For every square metre of rooftop soil, estimates Mr. Clark, Bellwood’s gardens can raise enough hops to produce a keg of beer. It is more than enough for an amateur homebrewer, but nothing near the quantities needed for a full-time craft brewer. “We never went into this thinking that it would produce enough hops for large batches, we just liked the idea of prettying urban spaces,” says Mr. Clark. For now, like most brewers, Bellwoods sources their hops from a network of growers in Europe and the Northwestern United States. However, they are in talks to secure a local supplier among Ontario’s burgeoning hops producers.

Once their rooftop hops are fully matured, Bellwoods has arranged to send a few samples to the University of Toronto to make sure the plants have not absorbed too much of the city’s infamous smog. Once laboratory technicians give them the all-clear, the brewery hopes to whip up a few test casks of locally hopped beer by autumn.

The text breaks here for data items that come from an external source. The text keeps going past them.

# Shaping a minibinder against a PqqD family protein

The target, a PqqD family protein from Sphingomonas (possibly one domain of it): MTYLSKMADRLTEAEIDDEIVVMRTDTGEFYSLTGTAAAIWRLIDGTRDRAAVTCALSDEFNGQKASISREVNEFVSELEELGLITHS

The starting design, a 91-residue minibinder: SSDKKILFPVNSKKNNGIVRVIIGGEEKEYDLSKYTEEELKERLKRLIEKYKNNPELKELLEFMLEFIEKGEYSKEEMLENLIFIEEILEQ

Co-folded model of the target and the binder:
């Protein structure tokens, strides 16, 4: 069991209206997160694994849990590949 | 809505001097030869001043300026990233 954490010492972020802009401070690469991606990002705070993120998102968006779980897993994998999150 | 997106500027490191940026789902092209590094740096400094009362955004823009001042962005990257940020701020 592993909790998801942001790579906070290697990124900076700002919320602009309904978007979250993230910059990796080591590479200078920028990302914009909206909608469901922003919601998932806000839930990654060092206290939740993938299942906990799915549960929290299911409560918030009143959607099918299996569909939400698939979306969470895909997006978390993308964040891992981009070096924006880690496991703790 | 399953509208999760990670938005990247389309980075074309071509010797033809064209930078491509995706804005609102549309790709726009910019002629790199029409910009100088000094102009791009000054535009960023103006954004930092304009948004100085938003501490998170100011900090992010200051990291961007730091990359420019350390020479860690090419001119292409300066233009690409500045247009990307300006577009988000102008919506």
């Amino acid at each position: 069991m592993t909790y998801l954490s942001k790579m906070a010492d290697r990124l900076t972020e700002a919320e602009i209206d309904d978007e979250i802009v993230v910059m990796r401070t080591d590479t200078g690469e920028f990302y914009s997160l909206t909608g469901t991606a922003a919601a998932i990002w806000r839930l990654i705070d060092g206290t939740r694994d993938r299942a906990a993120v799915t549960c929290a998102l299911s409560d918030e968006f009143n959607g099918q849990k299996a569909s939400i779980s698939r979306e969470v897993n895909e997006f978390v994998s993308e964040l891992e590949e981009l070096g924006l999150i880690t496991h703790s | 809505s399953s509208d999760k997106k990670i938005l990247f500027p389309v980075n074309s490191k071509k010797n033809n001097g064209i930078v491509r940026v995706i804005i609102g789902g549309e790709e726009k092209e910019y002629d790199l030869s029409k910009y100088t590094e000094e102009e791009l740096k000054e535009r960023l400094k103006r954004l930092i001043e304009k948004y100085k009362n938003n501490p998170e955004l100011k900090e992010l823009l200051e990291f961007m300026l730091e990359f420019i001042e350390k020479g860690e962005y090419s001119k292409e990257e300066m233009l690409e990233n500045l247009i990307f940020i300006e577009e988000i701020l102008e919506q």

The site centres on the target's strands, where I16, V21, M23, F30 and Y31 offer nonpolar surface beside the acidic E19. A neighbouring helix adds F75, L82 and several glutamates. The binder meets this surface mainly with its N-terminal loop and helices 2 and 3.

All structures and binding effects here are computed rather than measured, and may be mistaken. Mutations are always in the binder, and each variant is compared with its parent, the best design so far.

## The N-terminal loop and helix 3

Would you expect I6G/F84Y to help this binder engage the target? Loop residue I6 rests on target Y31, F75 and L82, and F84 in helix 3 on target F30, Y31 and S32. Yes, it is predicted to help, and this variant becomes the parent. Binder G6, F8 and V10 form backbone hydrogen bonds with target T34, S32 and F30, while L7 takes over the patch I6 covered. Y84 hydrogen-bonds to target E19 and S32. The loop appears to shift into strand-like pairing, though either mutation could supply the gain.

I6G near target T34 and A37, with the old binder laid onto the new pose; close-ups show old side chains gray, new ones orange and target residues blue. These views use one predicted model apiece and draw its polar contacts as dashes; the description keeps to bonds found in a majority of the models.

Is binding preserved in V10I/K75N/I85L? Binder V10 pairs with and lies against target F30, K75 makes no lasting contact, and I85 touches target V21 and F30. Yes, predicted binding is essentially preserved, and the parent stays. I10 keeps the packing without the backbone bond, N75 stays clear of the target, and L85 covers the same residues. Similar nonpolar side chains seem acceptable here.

Historically, Canadian breweries used to grow many of their ingredients onsite, but the practice was gradually phased out as breweries became industrialized in the 1930s. Urban hops gardening, in particular, underwent a renaissance during prohibition, when many of Canada’s illicit homebrewers began seeding their backyards with hops rhizomes. Lately, as the local food movement gains traction, a growing number of microbreweries have been reviving the practice by opening small agricultural side projects. Hops growing matches well with Bellwoods’ vintage ethos. The brewery’s first run of promotional posters were prepared using movable type and, like a 19th century medicine show, the owners promise a selection of “fermented elixirs” in addition to beer.

The doors at Bellwoods remain locked throughout the summer as Mr. Clark and Mr. Pestl prepare their first pilot brews. The combination brewery, retail store and cafe is expected to open in late 2011.